Shouldn’t the nextInLine([2], 1) return 3?
the number 2 refers to the third object or array right?


function nextInLine(arr, item) {
// Only change code below this line
arr.push(item);
return arr.shift([]);
// Only change code above this line
}

// Setup
const testArr = [1, 2, 3, 4, 5];

// Display code
console.log("Before: " + JSON.stringify(testArr));
console.log(nextInLine(testArr, 6));
console.log("After: " + JSON.stringify(testArr));
  **Your browser information:**

User Agent is: Mozilla/5.0 (Windows NT 10.0; Win64; x64; rv:96.0) Gecko/20100101 Firefox/96.0

Challenge: Stand in Line

Link to the challenge:

It can’t return 3

The nextInLine function should then return the element that was removed.
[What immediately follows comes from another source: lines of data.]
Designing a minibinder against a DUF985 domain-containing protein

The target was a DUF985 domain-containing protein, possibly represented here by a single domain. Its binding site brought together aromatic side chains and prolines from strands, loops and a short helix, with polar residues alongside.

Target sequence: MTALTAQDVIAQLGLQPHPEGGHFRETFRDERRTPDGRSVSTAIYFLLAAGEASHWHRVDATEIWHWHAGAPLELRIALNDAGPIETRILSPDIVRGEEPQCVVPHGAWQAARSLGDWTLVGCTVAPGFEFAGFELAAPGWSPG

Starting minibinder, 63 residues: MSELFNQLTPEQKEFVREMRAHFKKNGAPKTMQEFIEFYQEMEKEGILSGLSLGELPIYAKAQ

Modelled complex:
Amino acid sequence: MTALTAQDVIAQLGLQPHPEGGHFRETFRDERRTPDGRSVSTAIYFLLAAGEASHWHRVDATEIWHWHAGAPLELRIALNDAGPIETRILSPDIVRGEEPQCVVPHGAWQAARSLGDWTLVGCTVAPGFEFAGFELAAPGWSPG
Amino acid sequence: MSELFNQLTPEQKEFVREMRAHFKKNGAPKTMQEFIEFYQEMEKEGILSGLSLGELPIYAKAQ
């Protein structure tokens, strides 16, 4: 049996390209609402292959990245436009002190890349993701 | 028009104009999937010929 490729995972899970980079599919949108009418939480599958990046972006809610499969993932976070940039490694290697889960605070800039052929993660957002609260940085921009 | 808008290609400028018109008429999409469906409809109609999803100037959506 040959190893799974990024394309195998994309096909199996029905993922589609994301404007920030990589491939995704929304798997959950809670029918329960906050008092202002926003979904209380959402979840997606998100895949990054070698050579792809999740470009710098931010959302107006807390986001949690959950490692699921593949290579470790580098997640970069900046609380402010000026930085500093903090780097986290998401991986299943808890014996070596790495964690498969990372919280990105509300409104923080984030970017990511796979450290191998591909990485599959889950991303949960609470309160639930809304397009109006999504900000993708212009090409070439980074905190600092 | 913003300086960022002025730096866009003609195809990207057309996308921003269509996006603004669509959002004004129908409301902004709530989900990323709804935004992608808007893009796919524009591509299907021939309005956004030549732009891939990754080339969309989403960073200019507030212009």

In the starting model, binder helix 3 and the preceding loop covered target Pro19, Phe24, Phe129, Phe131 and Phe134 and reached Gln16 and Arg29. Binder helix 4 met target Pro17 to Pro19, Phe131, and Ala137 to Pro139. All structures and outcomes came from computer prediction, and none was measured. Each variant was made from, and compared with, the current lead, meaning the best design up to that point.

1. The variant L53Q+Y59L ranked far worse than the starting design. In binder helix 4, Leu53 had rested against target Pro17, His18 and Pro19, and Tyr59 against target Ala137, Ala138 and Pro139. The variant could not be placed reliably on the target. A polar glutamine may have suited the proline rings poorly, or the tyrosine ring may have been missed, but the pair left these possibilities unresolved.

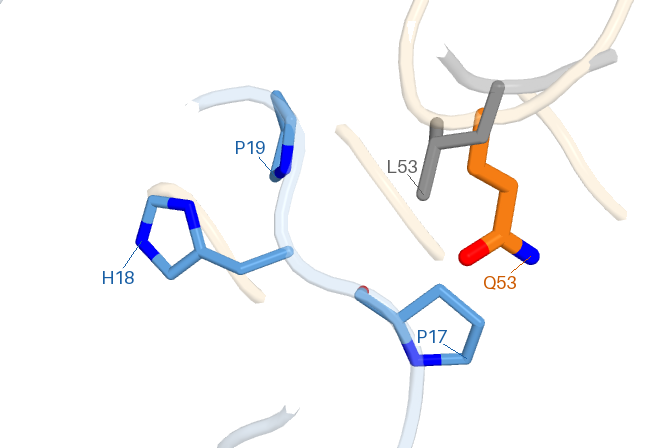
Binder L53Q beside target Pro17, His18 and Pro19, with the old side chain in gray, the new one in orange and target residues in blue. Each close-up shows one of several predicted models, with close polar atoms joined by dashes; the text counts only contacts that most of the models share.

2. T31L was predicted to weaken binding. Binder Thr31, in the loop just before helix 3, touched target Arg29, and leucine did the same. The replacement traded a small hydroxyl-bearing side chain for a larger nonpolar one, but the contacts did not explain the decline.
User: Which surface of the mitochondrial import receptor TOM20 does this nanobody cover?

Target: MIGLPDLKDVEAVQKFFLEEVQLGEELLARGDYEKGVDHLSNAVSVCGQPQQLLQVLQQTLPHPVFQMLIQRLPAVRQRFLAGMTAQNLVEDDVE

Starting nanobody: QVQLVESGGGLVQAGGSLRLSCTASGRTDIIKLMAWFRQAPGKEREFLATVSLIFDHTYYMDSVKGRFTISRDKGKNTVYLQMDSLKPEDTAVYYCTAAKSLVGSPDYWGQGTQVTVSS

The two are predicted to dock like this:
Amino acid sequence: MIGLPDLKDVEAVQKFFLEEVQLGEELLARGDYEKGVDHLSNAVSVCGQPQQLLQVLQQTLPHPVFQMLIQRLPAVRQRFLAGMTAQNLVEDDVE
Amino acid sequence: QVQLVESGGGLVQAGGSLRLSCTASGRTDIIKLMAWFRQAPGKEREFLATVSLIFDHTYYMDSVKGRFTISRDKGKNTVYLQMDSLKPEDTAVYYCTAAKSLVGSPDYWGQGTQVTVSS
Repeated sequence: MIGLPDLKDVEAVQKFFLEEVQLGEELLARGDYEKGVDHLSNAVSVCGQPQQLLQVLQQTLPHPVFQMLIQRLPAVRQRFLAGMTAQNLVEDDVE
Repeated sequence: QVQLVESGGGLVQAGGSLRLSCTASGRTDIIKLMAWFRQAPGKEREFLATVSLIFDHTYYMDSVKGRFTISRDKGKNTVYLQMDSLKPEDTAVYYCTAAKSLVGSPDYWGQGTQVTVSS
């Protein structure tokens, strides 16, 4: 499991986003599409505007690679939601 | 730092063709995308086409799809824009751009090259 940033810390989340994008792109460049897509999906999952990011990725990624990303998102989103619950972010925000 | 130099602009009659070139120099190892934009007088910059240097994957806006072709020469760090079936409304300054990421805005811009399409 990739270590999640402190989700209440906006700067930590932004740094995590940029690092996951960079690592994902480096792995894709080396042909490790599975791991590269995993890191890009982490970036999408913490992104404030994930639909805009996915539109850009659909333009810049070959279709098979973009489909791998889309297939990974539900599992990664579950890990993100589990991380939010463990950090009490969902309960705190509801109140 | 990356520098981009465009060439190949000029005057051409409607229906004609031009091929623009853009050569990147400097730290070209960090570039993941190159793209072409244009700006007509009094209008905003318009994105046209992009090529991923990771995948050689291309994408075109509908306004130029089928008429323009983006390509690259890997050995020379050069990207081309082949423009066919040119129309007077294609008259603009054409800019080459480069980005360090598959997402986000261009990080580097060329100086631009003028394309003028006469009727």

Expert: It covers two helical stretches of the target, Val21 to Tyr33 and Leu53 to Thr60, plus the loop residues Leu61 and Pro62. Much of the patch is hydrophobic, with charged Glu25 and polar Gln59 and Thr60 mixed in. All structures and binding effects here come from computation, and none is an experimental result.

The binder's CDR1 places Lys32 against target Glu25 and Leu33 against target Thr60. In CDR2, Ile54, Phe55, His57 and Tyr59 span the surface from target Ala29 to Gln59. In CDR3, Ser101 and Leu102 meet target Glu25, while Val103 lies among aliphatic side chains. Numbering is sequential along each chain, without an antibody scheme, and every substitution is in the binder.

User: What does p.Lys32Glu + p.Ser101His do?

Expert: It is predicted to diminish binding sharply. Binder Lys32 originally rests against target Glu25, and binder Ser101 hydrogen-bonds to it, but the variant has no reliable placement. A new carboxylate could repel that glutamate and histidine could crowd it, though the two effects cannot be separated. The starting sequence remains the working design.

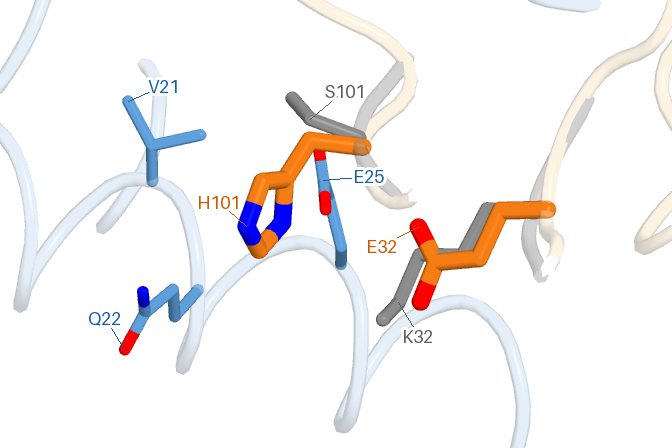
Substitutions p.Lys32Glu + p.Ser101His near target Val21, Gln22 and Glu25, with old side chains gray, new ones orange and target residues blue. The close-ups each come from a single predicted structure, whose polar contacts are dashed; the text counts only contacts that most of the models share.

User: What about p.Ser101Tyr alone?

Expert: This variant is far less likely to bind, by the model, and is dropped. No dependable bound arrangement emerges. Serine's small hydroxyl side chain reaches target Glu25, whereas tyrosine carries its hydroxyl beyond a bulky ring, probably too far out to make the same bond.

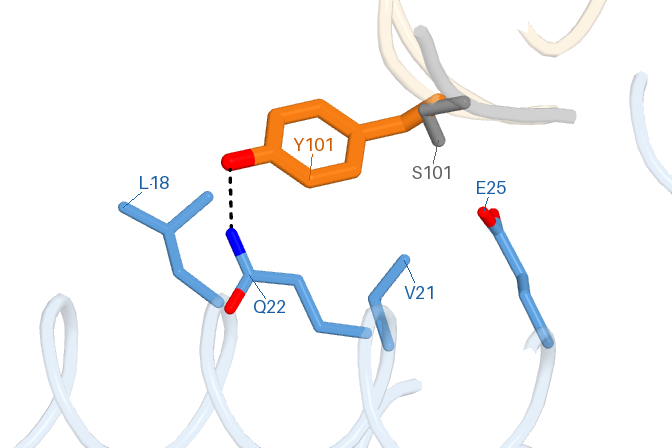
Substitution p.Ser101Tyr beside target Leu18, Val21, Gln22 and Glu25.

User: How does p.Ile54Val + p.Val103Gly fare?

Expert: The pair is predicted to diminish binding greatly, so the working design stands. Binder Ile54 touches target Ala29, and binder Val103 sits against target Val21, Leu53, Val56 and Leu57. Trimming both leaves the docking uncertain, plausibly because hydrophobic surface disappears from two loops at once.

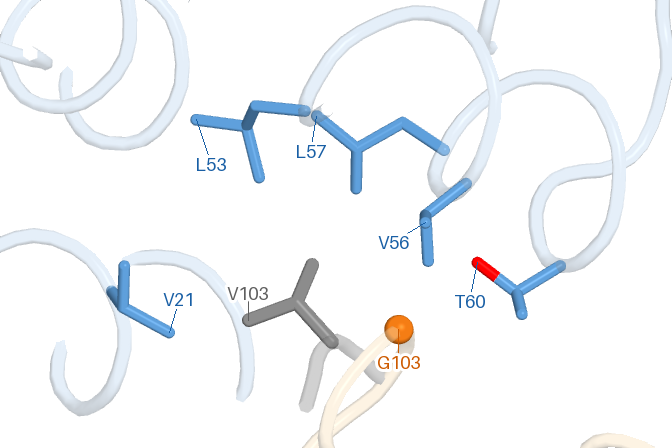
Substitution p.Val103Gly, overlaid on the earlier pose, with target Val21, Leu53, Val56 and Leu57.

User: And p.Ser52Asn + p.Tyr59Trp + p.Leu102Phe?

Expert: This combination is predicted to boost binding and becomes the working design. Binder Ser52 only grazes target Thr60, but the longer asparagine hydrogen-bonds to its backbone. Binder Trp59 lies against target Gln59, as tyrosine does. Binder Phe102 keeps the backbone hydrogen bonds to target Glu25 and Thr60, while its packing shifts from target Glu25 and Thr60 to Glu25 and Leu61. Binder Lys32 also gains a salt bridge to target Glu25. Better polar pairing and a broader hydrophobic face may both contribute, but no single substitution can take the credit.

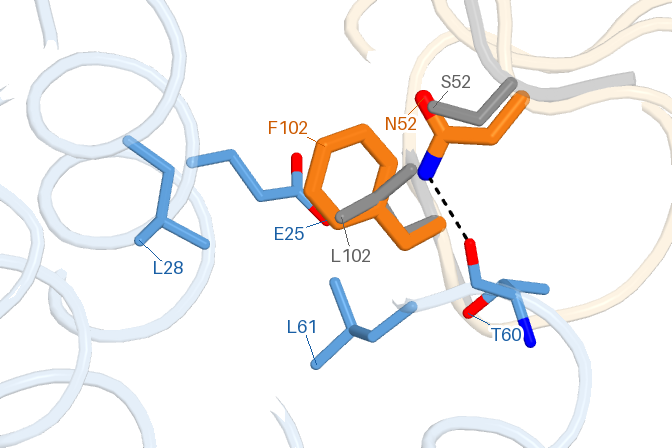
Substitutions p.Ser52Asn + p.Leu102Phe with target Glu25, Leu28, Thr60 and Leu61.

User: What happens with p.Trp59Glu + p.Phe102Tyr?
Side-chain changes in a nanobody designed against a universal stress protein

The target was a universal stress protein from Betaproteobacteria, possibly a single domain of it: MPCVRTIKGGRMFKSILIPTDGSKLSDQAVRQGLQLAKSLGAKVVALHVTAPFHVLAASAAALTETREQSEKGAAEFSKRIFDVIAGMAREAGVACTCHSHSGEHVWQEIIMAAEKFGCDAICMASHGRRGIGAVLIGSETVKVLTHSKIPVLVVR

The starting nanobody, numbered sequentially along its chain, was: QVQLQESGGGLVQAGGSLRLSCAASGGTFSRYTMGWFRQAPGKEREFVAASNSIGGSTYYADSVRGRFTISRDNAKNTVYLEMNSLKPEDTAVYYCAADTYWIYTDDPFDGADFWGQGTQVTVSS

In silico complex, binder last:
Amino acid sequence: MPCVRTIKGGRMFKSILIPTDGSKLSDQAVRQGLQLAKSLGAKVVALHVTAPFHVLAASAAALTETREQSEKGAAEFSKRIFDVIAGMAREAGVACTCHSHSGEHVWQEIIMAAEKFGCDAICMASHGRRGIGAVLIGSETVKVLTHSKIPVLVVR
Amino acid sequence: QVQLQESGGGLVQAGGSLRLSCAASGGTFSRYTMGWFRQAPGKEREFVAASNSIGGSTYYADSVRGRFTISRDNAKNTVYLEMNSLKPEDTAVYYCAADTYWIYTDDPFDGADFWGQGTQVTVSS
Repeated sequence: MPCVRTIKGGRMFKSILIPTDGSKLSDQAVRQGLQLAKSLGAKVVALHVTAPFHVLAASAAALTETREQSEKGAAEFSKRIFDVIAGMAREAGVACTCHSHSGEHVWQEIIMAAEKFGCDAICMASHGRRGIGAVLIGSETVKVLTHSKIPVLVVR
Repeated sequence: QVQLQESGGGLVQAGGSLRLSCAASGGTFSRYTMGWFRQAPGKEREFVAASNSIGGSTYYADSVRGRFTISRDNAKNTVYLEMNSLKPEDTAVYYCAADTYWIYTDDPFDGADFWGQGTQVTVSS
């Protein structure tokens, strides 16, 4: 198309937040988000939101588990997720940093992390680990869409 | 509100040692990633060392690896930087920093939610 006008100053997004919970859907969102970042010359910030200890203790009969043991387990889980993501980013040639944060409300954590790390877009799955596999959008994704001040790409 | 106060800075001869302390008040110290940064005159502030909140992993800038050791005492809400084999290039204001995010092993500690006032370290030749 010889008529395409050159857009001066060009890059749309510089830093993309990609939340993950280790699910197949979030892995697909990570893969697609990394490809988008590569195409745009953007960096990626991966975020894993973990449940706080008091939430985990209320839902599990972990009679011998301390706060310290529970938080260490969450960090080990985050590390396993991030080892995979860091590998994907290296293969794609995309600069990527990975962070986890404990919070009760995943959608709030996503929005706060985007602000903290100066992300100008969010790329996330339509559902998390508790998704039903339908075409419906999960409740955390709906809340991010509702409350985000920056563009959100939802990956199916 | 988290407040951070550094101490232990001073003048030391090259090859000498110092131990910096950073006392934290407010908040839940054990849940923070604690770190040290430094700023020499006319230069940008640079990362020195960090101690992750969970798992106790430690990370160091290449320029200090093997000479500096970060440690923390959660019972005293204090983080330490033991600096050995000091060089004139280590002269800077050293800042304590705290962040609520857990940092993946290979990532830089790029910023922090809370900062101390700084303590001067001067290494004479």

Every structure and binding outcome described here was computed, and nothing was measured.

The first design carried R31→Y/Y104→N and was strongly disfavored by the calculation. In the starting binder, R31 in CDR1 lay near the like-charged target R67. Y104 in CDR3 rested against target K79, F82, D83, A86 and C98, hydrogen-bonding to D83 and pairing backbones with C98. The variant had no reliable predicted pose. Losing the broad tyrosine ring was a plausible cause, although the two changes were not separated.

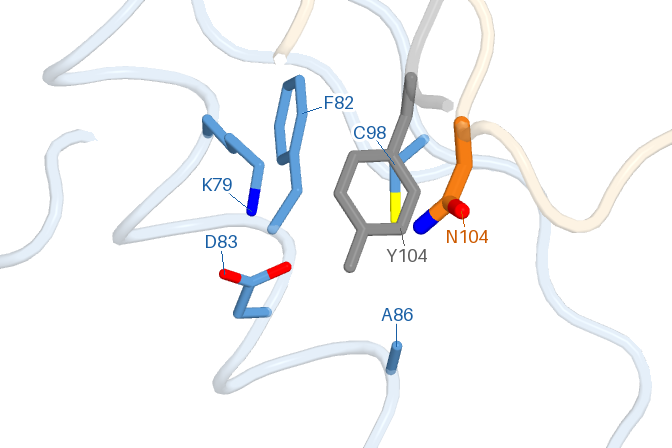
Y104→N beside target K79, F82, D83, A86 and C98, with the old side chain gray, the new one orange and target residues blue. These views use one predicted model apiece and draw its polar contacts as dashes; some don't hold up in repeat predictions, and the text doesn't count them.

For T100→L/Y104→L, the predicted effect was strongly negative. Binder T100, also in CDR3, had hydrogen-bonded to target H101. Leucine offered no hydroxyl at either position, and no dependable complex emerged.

for nextInLine([2], 1), 3 isn’t in that array, so its not possible to remove it from the array.

I still don’t understand, nextInLine is a function.
it is adding and removing from testArr.
testArr has 1-5 in it,
moving from 0, 2 is the third item on the list, which would be 3.
I’m not understanding my faulty logic.

This is not true. It is using whatever array is passed in as the arr argument.

So, nextInLine([2], 1) says, “use the arr = [2], add the item = 1 to the end of the arr, remove the first element of the arr, and return the removed element”

Ok, I was reading it wrong, I didn’t realize it was pulling 1 and selecting from 2.
Thank you.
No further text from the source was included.